::: INFORMATION PROVIDED

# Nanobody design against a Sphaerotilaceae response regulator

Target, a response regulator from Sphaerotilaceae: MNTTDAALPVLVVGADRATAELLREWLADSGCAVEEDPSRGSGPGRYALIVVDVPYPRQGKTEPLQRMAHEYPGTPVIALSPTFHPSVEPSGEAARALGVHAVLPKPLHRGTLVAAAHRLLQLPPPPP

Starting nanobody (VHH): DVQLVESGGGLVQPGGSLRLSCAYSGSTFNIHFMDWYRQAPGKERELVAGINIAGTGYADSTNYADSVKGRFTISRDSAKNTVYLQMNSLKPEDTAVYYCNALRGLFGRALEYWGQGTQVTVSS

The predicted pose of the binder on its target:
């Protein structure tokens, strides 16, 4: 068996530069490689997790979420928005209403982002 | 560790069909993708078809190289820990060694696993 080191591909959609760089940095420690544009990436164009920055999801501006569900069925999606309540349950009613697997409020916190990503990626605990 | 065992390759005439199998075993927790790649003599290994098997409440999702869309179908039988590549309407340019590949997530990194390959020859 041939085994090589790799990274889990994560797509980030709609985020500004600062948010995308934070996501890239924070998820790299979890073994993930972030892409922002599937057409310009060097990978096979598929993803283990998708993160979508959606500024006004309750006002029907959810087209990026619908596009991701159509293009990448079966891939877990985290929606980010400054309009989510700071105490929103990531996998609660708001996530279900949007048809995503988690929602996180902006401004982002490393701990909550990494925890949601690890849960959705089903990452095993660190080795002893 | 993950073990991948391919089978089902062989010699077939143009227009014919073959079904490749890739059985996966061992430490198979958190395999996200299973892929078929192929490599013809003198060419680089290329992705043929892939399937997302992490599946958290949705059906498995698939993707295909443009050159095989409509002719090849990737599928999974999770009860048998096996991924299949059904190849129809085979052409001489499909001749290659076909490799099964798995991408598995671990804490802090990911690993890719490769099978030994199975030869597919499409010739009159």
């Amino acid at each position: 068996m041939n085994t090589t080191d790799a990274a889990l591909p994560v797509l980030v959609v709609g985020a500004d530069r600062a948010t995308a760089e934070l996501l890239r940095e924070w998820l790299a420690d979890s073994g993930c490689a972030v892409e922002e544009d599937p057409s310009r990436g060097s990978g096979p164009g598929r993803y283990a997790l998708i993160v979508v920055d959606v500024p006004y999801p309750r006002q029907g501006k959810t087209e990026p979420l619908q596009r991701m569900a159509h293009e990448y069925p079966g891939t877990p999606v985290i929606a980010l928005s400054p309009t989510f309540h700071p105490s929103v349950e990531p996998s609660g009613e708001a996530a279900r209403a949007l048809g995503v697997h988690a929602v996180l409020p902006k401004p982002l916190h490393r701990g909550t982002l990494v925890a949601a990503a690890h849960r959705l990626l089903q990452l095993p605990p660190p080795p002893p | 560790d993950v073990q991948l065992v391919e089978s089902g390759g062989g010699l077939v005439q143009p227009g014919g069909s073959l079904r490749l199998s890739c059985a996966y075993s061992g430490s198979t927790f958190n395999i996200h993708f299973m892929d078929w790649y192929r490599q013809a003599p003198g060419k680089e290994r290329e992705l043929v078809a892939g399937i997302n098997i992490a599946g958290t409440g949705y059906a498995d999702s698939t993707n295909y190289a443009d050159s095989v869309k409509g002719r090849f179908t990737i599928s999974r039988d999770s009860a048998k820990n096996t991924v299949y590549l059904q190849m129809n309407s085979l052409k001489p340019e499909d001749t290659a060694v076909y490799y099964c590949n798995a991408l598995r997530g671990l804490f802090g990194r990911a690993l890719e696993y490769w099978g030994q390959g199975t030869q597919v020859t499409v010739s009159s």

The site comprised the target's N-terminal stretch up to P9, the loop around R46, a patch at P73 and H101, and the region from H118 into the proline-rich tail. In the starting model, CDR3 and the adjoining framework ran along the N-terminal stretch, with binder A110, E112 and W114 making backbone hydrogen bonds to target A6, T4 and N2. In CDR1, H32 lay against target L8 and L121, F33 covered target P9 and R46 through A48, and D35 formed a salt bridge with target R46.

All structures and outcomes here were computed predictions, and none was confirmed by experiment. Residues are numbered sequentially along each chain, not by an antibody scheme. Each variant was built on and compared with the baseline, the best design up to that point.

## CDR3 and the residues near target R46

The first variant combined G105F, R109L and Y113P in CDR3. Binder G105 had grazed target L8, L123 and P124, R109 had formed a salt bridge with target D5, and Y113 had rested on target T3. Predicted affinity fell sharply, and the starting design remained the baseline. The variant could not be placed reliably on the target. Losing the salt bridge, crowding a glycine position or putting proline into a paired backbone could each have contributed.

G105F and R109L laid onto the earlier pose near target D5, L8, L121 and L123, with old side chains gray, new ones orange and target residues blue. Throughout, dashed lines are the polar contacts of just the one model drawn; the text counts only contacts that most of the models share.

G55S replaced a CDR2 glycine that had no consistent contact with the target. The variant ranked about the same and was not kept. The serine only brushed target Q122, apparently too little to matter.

::::::

The data above needs retyping. Reproduce each line exactly.

YOUR RESPONSE =
# Nanobody design against a Sphaerotilaceae response regulator

Target, a response regulator from Sphaerotilaceae: MNTTDAALPVLVVGADRATAELLREWLADSGCAVEEDPSRGSGPGRYALIVVDVPYPRQGKTEPLQRMAHEYPGTPVIALSPTFHPSVEPSGEAARALGVHAVLPKPLHRGTLVAAAHRLLQLPPPPP

Starting nanobody (VHH): DVQLVESGGGLVQPGGSLRLSCAYSGSTFNIHFMDWYRQAPGKERELVAGINIAGTGYADSTNYADSVKGRFTISRDSAKNTVYLQMNSLKPEDTAVYYCNALRGLFGRALEYWGQGTQVTVSS

The predicted pose of the binder on its target:
């Protein structure tokens, strides 16, 4: 068996530069490689997790979420928005209403982002 | 560790069909993708078809190289820990060694696993 080191591909959609760089940095420690544009990436164009920055999801501006569900069925999606309540349950009613697997409020916190990503990626605990 | 065992390759005439199998075993927790790649003599290994098997409440999702869309179908039988590549309407340019590949997530990194390959020859 041939085994090589790799990274889990994560797509980030709609985020500004600062948010995308934070996501890239924070998820790299979890073994993930972030892409922002599937057409310009060097990978096979598929993803283990998708993160979508959606500024006004309750006002029907959810087209990026619908596009991701159509293009990448079966891939877990985290929606980010400054309009989510700071105490929103990531996998609660708001996530279900949007048809995503988690929602996180902006401004982002490393701990909550990494925890949601690890849960959705089903990452095993660190080795002893 | 993950073990991948391919089978089902062989010699077939143009227009014919073959079904490749890739059985996966061992430490198979958190395999996200299973892929078929192929490599013809003198060419680089290329992705043929892939399937997302992490599946958290949705059906498995698939993707295909443009050159095989409509002719090849990737599928999974999770009860048998096996991924299949059904190849129809085979052409001489499909001749290659076909490799099964798995991408598995671990804490802090990911690993890719490769099978030994199975030869597919499409010739009159």
């Amino acid at each position: 068996m041939n085994t090589t080191d790799a990274a889990l591909p994560v797509l980030v959609v709609g985020a500004d530069r600062a948010t995308a760089e934070l996501l890239r940095e924070w998820l790299a420690d979890s073994g993930c490689a972030v892409e922002e544009d599937p057409s310009r990436g060097s990978g096979p164009g598929r993803y283990a997790l998708i993160v979508v920055d959606v500024p006004y999801p309750r006002q029907g501006k959810t087209e990026p979420l619908q596009r991701m569900a159509h293009e990448y069925p079966g891939t877990p999606v985290i929606a980010l928005s400054p309009t989510f309540h700071p105490s929103v349950e990531p996998s609660g009613e708001a996530a279900r209403a949007l048809g995503v697997h988690a929602v996180l409020p902006k401004p982002l916190h490393r701990g909550t982002l990494v925890a949601a990503a690890h849960r959705l990626l089903q990452l095993p605990p660190p080795p002893p | 560790d993950v073990q991948l065992v391919e089978s089902g390759g062989g010699l077939v005439q143009p227009g014919g069909s073959l079904r490749l199998s890739c059985a996966y075993s061992g430490s198979t927790f958190n395999i996200h993708f299973m892929d078929w790649y192929r490599q013809a003599p003198g060419k680089e290994r290329e992705l043929v078809a892939g399937i997302n098997i992490a599946g958290t409440g949705y059906a498995d999702s698939t993707n295909y190289a443009d050159s095989v869309k409509g002719r090849f179908t990737i599928s999974r039988d999770s009860a048998k820990n096996t991924v299949y590549l059904q190849m129809n309407s085979l052409k001489p340019e499909d001749t290659a060694v076909y490799y099964c590949n798995a991408l598995r997530g671990l804490f802090g990194r990911a690993l890719e696993y490769w099978g030994q390959g199975t030869q597919v020859t499409v010739s009159s």

The site comprised the target's N-terminal stretch up to P9, the loop around R46, a patch at P73 and H101, and the region from H118 into the proline-rich tail. In the starting model, CDR3 and the adjoining framework ran along the N-terminal stretch, with binder A110, E112 and W114 making backbone hydrogen bonds to target A6, T4 and N2. In CDR1, H32 lay against target L8 and L121, F33 covered target P9 and R46 through A48, and D35 formed a salt bridge with target R46.

All structures and outcomes here were computed predictions, and none was confirmed by experiment. Residues are numbered sequentially along each chain, not by an antibody scheme. Each variant was built on and compared with the baseline, the best design up to that point.

## CDR3 and the residues near target R46

The first variant combined G105F, R109L and Y113P in CDR3. Binder G105 had grazed target L8, L123 and P124, R109 had formed a salt bridge with target D5, and Y113 had rested on target T3. Predicted affinity fell sharply, and the starting design remained the baseline. The variant could not be placed reliably on the target. Losing the salt bridge, crowding a glycine position or putting proline into a paired backbone could each have contributed.

G105F and R109L laid onto the earlier pose near target D5, L8, L121 and L123, with old side chains gray, new ones orange and target residues blue. Throughout, dashed lines are the polar contacts of just the one model drawn; the text counts only contacts that most of the models share.

G55S replaced a CDR2 glycine that had no consistent contact with the target. The variant ranked about the same and was not kept. The serine only brushed target Q122, apparently too little to matter.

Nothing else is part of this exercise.